Only the lines below, from the one with "# Nanobody variants" through the one with "The predicted pose", are to be written out, exactly.

===== RECORDS TO USE =====

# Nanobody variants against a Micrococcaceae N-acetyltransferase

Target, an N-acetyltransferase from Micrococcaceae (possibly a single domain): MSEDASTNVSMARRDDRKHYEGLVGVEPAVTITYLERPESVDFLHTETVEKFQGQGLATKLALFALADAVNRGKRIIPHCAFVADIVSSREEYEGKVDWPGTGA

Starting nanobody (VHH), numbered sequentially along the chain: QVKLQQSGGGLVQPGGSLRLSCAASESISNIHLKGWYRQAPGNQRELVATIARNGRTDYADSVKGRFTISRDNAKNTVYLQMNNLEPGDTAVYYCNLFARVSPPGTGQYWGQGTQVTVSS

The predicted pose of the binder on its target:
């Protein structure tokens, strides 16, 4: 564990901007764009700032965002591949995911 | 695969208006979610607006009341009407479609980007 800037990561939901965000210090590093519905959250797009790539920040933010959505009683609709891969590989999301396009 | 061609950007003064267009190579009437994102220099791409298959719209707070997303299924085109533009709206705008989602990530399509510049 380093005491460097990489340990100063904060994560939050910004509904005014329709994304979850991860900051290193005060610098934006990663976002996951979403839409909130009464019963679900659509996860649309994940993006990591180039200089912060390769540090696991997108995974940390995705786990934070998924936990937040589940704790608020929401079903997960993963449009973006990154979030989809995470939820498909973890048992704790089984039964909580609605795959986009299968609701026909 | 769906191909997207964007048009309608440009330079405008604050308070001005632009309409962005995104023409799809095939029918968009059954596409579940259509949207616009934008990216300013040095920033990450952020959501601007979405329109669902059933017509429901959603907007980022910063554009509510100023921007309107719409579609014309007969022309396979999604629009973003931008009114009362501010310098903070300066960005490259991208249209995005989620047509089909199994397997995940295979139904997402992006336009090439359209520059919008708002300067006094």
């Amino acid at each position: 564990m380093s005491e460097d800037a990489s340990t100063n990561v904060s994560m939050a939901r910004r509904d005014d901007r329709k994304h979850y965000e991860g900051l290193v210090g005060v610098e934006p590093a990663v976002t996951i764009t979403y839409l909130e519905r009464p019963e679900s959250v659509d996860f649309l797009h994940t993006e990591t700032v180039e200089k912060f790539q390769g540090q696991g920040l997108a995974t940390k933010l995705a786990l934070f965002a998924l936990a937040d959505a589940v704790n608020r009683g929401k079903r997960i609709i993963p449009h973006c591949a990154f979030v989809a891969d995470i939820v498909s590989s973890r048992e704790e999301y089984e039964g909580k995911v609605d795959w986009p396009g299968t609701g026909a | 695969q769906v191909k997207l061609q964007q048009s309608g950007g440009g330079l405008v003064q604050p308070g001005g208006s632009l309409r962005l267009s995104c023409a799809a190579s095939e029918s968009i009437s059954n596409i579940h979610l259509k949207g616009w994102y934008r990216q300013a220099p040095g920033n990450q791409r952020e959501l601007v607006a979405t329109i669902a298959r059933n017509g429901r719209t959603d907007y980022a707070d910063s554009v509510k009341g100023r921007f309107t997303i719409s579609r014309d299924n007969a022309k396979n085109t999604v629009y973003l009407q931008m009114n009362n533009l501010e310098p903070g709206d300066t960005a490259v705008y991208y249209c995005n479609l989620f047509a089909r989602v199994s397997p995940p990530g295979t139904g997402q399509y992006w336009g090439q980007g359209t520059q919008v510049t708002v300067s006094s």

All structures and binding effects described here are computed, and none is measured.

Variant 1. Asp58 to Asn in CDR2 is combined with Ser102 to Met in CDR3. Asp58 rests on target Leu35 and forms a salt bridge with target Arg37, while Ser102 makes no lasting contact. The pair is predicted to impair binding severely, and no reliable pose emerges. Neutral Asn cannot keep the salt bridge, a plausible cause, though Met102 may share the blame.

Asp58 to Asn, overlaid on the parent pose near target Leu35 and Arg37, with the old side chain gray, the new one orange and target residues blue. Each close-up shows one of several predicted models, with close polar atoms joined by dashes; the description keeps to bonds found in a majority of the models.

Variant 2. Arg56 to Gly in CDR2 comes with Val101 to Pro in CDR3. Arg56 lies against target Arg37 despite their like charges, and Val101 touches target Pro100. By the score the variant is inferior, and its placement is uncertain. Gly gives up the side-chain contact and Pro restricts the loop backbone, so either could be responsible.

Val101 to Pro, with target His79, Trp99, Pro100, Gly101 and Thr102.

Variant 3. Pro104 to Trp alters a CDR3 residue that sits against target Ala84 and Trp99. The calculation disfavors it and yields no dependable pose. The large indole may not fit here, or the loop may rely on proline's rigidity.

=====
===== RECORDS TO USE =====

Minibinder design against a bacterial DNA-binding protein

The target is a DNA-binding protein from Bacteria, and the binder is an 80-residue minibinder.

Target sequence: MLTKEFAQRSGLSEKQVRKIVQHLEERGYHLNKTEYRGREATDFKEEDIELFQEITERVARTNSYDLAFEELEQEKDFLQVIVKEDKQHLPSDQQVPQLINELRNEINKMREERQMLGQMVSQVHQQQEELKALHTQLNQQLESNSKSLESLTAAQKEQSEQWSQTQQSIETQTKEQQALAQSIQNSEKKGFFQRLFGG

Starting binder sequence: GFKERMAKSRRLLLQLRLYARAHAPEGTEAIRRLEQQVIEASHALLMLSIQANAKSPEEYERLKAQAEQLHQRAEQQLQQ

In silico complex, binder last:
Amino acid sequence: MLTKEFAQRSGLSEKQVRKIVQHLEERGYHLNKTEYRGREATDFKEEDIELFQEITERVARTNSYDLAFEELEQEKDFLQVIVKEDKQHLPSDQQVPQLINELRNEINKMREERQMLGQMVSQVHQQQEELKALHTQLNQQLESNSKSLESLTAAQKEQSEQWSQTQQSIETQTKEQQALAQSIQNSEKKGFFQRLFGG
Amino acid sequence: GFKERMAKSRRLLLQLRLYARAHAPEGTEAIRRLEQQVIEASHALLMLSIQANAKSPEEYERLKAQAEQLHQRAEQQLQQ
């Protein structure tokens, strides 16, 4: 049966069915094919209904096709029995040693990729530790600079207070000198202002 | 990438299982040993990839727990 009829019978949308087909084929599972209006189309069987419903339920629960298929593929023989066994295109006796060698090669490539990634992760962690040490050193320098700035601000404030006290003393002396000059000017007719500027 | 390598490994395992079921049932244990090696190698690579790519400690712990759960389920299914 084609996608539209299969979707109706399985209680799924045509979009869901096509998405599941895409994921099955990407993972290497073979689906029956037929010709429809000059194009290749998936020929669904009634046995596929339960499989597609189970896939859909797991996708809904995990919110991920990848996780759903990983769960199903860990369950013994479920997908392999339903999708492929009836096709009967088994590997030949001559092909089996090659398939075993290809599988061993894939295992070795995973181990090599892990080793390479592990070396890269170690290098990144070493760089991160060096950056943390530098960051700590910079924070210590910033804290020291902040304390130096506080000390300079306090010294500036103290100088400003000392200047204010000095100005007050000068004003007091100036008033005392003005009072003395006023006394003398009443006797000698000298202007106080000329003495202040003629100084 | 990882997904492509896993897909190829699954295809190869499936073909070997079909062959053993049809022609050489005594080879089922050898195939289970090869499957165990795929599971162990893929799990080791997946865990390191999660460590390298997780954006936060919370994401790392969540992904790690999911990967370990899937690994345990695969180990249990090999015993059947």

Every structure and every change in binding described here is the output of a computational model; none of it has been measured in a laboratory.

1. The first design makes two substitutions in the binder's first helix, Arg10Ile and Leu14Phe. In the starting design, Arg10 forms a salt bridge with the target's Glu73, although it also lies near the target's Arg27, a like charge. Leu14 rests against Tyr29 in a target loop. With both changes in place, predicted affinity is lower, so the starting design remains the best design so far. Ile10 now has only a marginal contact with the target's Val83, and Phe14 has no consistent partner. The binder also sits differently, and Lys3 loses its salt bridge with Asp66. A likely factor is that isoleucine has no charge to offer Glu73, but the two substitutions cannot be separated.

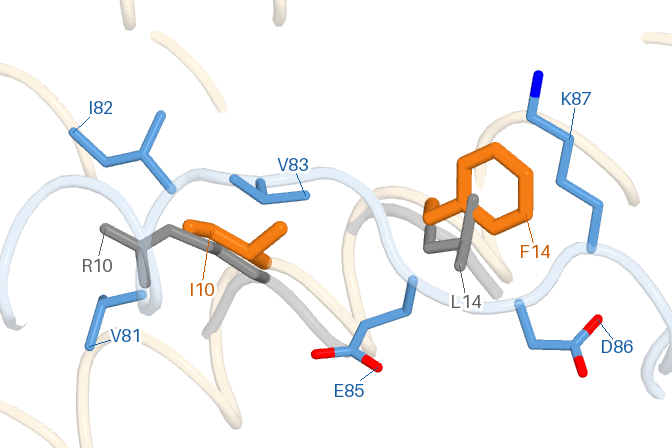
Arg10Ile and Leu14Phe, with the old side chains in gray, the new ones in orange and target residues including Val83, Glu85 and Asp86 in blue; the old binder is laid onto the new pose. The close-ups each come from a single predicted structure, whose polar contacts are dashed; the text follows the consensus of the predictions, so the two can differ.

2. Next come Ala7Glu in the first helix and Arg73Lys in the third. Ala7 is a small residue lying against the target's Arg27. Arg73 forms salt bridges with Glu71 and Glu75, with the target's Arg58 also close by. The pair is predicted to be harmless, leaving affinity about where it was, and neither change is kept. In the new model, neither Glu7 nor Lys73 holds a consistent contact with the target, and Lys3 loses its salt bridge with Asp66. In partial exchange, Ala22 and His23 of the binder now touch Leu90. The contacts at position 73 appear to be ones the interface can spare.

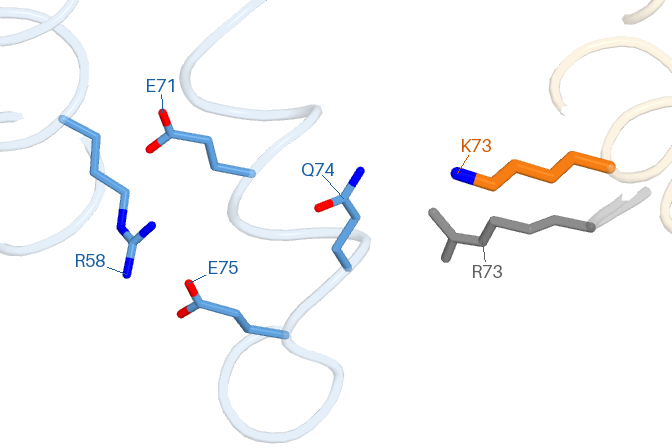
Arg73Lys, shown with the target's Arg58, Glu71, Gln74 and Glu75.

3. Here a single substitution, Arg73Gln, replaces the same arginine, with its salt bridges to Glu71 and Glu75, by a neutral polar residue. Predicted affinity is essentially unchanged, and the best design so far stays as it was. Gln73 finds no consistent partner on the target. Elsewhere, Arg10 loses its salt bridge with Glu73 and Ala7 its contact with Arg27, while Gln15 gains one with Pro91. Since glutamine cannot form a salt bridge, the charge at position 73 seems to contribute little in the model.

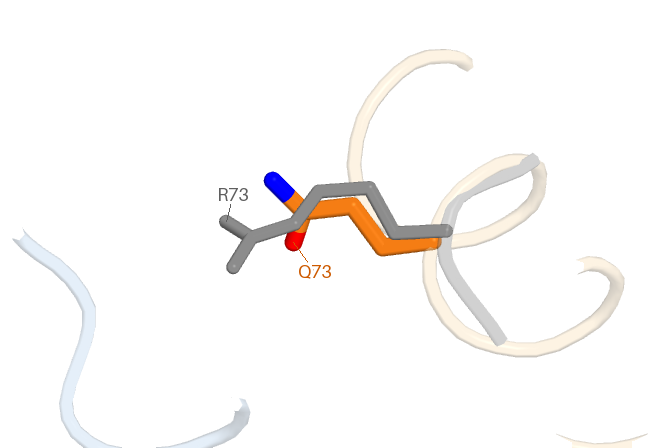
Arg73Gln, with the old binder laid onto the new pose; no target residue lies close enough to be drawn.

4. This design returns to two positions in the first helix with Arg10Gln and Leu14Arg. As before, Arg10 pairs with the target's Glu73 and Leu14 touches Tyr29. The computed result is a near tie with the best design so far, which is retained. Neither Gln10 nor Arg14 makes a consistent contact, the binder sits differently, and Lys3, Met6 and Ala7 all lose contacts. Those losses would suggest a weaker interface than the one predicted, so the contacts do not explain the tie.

=====

### SOLUTION FOR THIS PROBLEM
# Nanobody variants against a Micrococcaceae N-acetyltransferase

Target, an N-acetyltransferase from Micrococcaceae (possibly a single domain): MSEDASTNVSMARRDDRKHYEGLVGVEPAVTITYLERPESVDFLHTETVEKFQGQGLATKLALFALADAVNRGKRIIPHCAFVADIVSSREEYEGKVDWPGTGA

Starting nanobody (VHH), numbered sequentially along the chain: QVKLQQSGGGLVQPGGSLRLSCAASESISNIHLKGWYRQAPGNQRELVATIARNGRTDYADSVKGRFTISRDNAKNTVYLQMNNLEPGDTAVYYCNLFARVSPPGTGQYWGQGTQVTVSS

The predicted pose of the binder on its target:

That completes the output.